The Government do not accept legal liability, but it is the practice to make an ex gratia payment in recognition of hardship which an innocent individual has suffered through failure on the part of public officials. Let us apply this general principle to this particular case. Was there negligence or misconduct by the police or other public officials?

From information which my right hon. and gallant Friend has, and which I have seen, there is nothing to suggest that. When the matter was investigated by the police there was a direct conflict of evidence; on the one hand, there was identification by one of the men who had been robbed, and, on the other, evidence of an alibi. In view of very positive identification by the victim of the attack—not by a passer-by—the police thought it right that the facts should go before the court. After hearing all the evidence, the jury were satisfied beyond a reasonable doubt that Williams had committed the offence.

I do not think that any blame can be attached to anyone for that unhappy mistake. The identification was made in good faith and the police acted on it in good faith. As soon as a mistake was suspected, the police gave every facility for checking, and the witness, far from taking the easy way out, candidly admitted that he might have been mistaken. That, at least, indicates a certain amount of good faith there. If there was not negligence or misconduct—

Mr. Mellish

It is a terrifying thought that if the witness had not decided that he might have made a mistake my constituent might still have been in gaol.

Mr. Deedes

I think that the hon. Gentleman is aware of the point with which I am concerning myself—misconduct by the police or by public officials. That is the case I have to prove. If there was not negligence or misconduct, then this case does not fall within the restricted category outside of which it is the established policy of Secretaries of State not to make payments.

I take note of what the hon. Gentleman said about identity parades and his proposed action in respect of them. No doubt he will have noted what my right hon. and gallant Friend had to say about these parades on 25th October, when the subject was raised in the House. I do not propose, at this late hour, to enlarge on that subject—and I am sure the hon.

Gentleman will not expect me to do so—except to say that in this case there was no suggestion that the identity parade was not properly conducted so far as the police or other public officials were concerned.

I hope that I have shown why my right hon. and gallant Friend cannot accede to the request which has been made so persuasively by the hon.

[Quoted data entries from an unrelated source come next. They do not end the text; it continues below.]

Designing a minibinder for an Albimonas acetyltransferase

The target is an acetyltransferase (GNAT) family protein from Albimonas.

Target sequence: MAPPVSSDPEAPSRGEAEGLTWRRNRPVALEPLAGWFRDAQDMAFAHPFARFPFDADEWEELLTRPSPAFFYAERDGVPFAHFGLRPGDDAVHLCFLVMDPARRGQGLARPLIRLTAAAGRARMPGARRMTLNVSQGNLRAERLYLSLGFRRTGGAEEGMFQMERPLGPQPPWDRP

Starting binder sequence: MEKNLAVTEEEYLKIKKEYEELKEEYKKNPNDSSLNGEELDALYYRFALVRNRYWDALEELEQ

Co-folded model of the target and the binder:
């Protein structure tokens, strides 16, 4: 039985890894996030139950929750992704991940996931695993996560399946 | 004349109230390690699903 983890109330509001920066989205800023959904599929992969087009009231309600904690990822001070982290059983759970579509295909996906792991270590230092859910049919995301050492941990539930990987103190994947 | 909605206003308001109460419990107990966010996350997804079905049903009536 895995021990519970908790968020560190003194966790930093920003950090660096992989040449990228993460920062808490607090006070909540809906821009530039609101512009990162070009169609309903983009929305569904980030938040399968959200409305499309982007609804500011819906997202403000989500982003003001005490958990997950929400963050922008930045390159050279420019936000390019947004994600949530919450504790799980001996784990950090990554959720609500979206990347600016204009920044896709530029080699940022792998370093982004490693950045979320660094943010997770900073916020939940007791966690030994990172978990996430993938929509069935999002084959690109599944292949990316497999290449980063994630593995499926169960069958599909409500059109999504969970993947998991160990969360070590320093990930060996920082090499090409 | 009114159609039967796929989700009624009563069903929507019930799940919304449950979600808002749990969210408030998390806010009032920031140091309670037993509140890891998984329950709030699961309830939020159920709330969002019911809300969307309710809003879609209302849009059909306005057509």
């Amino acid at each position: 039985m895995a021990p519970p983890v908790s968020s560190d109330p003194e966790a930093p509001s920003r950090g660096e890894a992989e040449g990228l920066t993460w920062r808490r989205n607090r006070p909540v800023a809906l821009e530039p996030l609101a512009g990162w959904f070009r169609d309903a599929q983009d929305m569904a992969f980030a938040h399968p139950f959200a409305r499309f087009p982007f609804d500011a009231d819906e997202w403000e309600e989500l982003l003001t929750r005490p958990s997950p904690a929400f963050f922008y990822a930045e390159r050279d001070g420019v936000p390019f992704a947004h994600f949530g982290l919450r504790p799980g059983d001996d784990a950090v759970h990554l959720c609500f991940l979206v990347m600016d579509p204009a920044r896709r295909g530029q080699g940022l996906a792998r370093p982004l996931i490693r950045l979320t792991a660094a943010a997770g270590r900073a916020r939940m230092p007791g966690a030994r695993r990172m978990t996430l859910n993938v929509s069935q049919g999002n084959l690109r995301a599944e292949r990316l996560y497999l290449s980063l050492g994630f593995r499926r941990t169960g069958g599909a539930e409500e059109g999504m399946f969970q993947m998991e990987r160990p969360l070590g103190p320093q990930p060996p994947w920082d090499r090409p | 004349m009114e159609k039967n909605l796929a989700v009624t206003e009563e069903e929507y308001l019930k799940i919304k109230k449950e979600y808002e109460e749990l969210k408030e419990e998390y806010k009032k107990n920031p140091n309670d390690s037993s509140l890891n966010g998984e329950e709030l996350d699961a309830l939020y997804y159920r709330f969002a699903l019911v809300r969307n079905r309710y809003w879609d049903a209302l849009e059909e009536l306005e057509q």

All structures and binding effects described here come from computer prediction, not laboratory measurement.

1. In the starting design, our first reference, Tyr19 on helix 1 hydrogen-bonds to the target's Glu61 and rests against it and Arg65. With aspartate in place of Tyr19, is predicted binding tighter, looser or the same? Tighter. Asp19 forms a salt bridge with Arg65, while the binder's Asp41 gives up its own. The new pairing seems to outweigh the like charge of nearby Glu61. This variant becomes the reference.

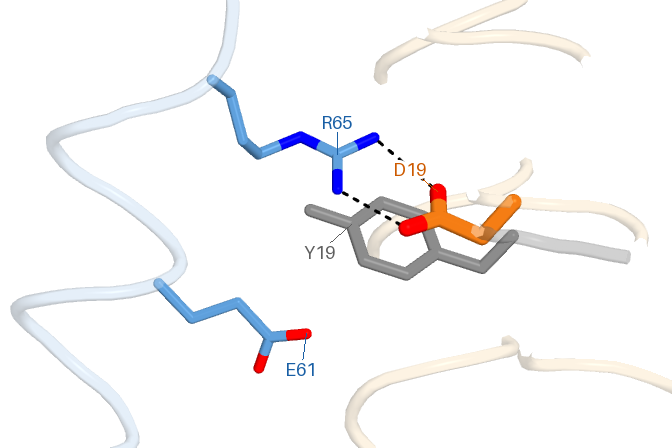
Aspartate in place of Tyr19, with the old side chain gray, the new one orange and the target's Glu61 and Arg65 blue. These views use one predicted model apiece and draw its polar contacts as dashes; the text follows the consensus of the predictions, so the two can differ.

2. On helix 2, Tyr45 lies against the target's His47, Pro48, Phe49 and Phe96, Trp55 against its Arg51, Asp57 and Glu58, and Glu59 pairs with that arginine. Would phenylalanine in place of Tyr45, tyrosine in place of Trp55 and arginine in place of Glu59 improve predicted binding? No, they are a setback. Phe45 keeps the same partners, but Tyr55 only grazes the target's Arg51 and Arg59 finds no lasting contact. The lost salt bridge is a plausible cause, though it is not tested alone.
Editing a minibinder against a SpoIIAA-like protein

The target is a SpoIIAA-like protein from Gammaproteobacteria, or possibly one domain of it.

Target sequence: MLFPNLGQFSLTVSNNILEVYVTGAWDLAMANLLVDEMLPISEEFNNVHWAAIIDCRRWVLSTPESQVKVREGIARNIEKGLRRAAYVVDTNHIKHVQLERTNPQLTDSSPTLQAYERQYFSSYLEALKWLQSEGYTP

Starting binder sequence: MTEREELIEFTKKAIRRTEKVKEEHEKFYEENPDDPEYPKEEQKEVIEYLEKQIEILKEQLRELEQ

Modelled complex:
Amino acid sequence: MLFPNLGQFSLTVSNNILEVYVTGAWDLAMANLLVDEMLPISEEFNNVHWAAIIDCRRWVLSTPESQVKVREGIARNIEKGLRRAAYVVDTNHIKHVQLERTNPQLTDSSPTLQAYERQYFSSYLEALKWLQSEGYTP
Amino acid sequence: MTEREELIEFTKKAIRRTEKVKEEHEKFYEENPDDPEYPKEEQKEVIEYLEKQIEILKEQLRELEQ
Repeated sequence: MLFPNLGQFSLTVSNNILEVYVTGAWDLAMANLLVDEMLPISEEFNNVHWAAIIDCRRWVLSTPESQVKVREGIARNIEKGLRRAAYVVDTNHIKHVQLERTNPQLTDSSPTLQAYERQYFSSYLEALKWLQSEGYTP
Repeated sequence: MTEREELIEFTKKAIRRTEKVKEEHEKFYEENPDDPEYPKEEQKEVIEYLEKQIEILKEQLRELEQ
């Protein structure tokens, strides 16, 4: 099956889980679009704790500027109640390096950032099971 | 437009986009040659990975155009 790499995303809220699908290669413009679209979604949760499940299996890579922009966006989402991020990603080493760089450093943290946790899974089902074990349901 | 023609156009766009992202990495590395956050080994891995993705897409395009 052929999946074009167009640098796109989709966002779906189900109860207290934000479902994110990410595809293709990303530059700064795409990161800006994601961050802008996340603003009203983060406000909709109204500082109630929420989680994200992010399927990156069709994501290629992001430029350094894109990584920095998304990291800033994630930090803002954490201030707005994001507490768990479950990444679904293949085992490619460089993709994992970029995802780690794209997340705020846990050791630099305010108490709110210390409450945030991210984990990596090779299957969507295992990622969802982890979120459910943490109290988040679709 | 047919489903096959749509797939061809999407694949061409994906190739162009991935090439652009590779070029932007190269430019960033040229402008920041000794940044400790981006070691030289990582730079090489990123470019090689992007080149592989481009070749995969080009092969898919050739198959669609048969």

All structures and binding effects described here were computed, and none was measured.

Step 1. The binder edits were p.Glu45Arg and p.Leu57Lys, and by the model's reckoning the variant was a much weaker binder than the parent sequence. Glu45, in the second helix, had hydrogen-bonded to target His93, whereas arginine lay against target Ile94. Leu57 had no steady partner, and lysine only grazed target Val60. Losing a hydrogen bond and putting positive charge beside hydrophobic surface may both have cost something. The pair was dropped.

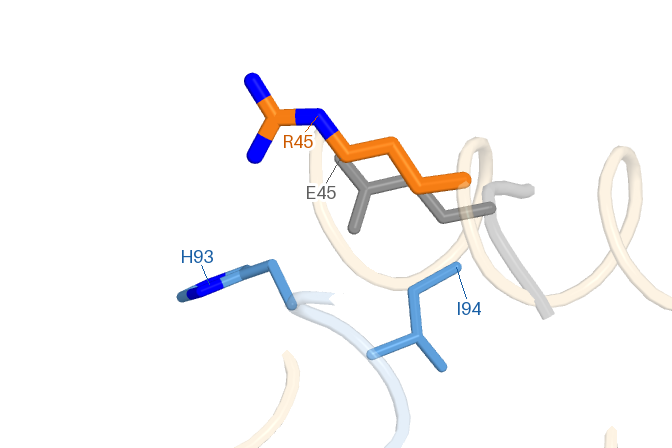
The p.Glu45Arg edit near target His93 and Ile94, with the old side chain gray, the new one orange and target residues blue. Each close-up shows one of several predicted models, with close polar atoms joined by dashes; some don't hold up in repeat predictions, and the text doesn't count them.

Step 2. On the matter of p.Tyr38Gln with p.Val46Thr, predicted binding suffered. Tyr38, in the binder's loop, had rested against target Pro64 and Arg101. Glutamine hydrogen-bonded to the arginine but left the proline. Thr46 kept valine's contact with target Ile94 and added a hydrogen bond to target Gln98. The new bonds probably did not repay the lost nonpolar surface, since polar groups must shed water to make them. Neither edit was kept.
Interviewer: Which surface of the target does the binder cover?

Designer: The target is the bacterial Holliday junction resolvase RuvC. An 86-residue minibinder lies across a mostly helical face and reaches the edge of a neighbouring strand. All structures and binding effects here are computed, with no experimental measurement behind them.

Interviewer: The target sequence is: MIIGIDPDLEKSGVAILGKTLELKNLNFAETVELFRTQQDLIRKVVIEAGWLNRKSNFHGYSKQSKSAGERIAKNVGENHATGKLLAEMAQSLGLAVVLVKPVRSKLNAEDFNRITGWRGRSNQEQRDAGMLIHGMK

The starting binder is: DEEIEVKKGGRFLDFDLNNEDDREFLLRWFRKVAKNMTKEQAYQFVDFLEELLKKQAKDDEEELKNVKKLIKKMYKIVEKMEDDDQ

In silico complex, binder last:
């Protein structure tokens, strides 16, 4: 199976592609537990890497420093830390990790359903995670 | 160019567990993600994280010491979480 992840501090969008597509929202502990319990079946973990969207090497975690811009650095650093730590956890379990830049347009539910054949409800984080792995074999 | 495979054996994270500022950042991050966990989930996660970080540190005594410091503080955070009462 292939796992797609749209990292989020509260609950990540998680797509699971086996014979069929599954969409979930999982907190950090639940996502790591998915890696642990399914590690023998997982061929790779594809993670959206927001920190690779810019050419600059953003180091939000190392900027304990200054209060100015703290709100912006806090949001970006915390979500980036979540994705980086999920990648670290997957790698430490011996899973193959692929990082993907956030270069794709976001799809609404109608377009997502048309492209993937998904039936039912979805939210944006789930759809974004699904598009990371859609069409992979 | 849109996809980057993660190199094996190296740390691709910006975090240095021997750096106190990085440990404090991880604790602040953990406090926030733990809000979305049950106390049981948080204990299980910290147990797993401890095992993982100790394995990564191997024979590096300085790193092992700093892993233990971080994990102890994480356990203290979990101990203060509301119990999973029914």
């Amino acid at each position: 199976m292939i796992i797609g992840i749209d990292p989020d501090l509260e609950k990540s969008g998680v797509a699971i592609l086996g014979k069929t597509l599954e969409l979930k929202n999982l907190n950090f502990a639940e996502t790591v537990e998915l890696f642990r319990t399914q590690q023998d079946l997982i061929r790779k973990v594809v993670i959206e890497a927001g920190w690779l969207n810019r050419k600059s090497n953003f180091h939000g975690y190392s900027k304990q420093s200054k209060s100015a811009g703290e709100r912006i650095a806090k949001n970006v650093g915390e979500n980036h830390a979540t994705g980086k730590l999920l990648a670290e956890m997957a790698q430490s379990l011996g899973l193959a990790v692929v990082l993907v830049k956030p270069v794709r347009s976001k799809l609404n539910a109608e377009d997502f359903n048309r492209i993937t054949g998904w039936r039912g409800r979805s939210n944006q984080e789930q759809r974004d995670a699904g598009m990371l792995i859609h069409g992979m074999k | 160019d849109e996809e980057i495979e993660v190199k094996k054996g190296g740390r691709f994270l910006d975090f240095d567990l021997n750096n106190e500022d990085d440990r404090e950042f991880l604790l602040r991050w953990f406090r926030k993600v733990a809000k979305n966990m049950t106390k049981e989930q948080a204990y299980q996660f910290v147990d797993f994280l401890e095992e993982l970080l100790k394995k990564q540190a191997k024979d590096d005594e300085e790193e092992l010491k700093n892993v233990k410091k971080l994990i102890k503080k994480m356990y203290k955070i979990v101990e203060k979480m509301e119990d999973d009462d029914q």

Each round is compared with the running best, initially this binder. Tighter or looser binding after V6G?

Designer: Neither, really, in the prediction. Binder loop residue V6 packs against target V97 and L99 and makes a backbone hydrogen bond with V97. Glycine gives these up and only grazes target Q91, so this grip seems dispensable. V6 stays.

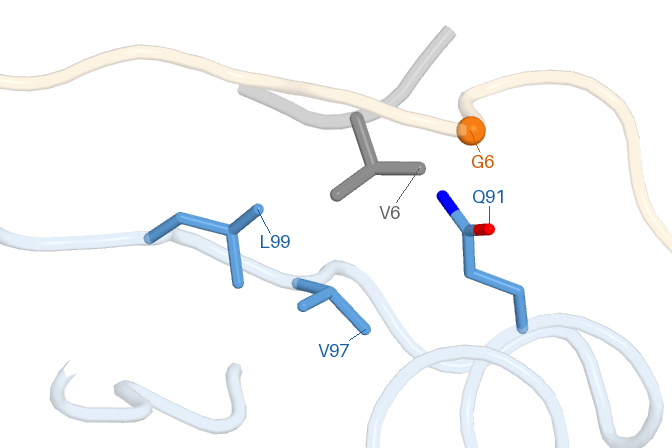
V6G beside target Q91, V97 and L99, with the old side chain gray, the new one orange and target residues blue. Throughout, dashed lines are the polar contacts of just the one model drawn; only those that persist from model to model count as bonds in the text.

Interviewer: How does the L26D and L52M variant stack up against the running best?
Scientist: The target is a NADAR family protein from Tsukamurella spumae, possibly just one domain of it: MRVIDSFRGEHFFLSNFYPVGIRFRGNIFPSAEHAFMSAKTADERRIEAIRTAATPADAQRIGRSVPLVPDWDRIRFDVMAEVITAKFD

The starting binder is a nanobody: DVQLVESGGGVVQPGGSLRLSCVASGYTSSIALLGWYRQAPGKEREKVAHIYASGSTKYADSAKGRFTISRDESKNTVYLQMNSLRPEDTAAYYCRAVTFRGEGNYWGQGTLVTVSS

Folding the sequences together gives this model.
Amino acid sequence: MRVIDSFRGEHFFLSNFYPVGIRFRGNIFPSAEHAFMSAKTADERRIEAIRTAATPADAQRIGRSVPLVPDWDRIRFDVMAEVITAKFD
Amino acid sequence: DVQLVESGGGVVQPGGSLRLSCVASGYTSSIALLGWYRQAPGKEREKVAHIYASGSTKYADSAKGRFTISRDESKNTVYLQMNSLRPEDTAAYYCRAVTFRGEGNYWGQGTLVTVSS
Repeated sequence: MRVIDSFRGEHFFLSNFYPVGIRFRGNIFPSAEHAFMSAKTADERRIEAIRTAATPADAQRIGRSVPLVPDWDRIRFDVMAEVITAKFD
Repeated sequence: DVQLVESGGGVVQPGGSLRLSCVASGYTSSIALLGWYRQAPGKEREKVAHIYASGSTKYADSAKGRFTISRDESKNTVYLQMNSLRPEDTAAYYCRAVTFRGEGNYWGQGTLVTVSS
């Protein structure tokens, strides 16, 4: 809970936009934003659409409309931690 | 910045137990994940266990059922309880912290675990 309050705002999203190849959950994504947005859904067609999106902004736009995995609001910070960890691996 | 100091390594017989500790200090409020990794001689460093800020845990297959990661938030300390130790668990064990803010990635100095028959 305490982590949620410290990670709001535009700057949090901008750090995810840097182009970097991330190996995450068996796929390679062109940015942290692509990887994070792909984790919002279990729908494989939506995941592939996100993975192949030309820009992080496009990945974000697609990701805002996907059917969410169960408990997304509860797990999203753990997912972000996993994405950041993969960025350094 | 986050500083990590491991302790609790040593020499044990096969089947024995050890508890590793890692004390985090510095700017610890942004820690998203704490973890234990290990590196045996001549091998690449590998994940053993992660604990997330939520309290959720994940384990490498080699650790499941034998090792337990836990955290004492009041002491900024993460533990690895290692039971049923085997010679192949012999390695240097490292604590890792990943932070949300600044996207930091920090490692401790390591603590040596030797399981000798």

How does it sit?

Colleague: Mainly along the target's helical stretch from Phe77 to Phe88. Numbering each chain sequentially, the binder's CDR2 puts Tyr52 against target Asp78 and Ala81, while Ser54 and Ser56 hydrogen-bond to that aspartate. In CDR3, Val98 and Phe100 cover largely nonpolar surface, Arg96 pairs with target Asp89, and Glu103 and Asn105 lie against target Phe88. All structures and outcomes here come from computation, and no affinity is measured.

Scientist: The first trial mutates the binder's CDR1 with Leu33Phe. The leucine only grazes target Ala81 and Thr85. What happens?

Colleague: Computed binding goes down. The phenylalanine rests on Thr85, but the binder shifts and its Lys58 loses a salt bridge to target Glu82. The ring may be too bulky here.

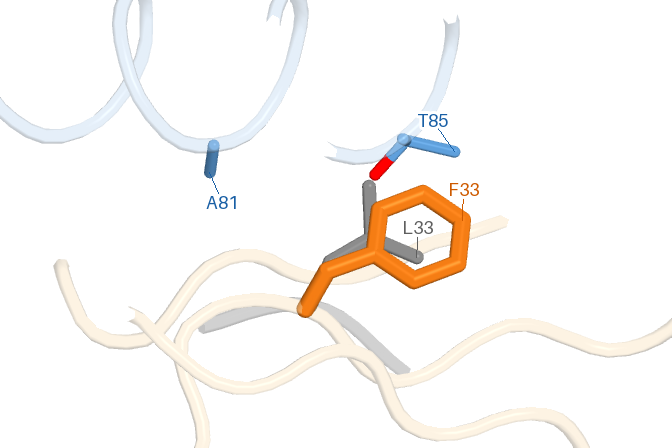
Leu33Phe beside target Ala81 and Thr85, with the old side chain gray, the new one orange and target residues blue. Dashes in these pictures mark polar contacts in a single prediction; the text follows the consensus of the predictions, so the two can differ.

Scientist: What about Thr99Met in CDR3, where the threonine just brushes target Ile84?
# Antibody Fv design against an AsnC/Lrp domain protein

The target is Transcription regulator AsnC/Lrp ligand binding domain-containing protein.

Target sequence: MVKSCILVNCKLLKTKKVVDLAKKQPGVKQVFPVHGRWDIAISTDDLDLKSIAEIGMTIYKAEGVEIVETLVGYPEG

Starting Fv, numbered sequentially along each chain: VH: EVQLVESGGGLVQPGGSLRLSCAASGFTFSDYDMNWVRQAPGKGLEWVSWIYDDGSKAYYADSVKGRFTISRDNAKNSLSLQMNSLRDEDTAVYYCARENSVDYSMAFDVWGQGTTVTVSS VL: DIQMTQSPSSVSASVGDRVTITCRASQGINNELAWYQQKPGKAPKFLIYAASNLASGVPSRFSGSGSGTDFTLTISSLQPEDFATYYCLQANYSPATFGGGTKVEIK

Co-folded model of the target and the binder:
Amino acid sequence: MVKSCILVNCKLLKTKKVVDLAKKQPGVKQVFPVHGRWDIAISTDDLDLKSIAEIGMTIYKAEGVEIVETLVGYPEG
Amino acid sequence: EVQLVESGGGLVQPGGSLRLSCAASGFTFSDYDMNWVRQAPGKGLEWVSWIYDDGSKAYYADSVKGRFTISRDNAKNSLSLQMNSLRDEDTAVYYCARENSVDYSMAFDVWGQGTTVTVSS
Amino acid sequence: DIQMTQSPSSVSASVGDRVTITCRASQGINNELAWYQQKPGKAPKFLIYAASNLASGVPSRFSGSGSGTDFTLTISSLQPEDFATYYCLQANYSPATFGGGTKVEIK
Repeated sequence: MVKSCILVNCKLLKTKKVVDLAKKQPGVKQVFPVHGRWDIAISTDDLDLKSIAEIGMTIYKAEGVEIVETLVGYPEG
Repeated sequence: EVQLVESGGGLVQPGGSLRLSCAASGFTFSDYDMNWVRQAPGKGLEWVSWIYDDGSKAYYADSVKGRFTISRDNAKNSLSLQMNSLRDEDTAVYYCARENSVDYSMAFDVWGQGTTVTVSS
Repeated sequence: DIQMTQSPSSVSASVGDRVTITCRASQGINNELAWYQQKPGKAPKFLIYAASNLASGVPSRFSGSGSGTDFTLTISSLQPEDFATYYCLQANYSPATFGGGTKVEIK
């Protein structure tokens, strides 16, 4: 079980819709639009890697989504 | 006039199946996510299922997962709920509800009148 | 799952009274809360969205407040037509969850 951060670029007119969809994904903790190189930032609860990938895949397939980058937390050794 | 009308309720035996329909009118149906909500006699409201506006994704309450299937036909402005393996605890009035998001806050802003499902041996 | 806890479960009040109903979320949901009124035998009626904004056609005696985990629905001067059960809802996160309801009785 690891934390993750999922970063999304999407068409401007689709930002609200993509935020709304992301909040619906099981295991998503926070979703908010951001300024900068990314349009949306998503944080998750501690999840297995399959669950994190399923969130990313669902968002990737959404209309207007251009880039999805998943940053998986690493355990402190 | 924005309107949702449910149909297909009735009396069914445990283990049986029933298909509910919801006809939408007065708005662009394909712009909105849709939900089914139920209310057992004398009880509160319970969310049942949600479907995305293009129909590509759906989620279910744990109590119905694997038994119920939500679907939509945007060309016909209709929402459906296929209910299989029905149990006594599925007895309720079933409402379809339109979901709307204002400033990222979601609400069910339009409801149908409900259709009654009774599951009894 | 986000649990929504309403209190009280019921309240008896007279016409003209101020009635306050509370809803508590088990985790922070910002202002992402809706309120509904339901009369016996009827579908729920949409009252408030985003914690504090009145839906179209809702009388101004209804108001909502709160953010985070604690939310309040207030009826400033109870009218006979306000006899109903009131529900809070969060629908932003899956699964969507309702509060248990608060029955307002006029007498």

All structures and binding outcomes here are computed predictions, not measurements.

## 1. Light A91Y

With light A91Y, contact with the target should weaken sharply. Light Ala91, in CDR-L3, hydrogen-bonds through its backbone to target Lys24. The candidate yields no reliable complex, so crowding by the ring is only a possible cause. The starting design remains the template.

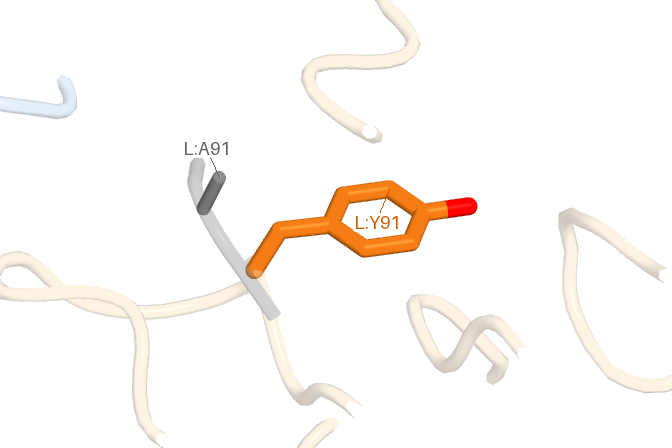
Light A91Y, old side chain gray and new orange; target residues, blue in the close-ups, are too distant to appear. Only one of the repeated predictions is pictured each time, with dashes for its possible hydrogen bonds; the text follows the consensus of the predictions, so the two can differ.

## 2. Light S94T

Gentleman. The hon. Gentleman said that no apology of any sort had been made to Williams. I sometimes feel that in these cases where compensation is refused apologies can sound hollow. I can only assure the hon. Gentleman that I express my sympathy towards Williams and regret that through no fault of his own he suffered 13 weeks in custody and had this anxiety suspended over him for five months. My expression of sympathy is certainly not intended to be hollow. It is sincerely expressed and sincerely felt.

Question put and agreed to.

Adjourned accordingly at eleven minutes to Twelve o'clock.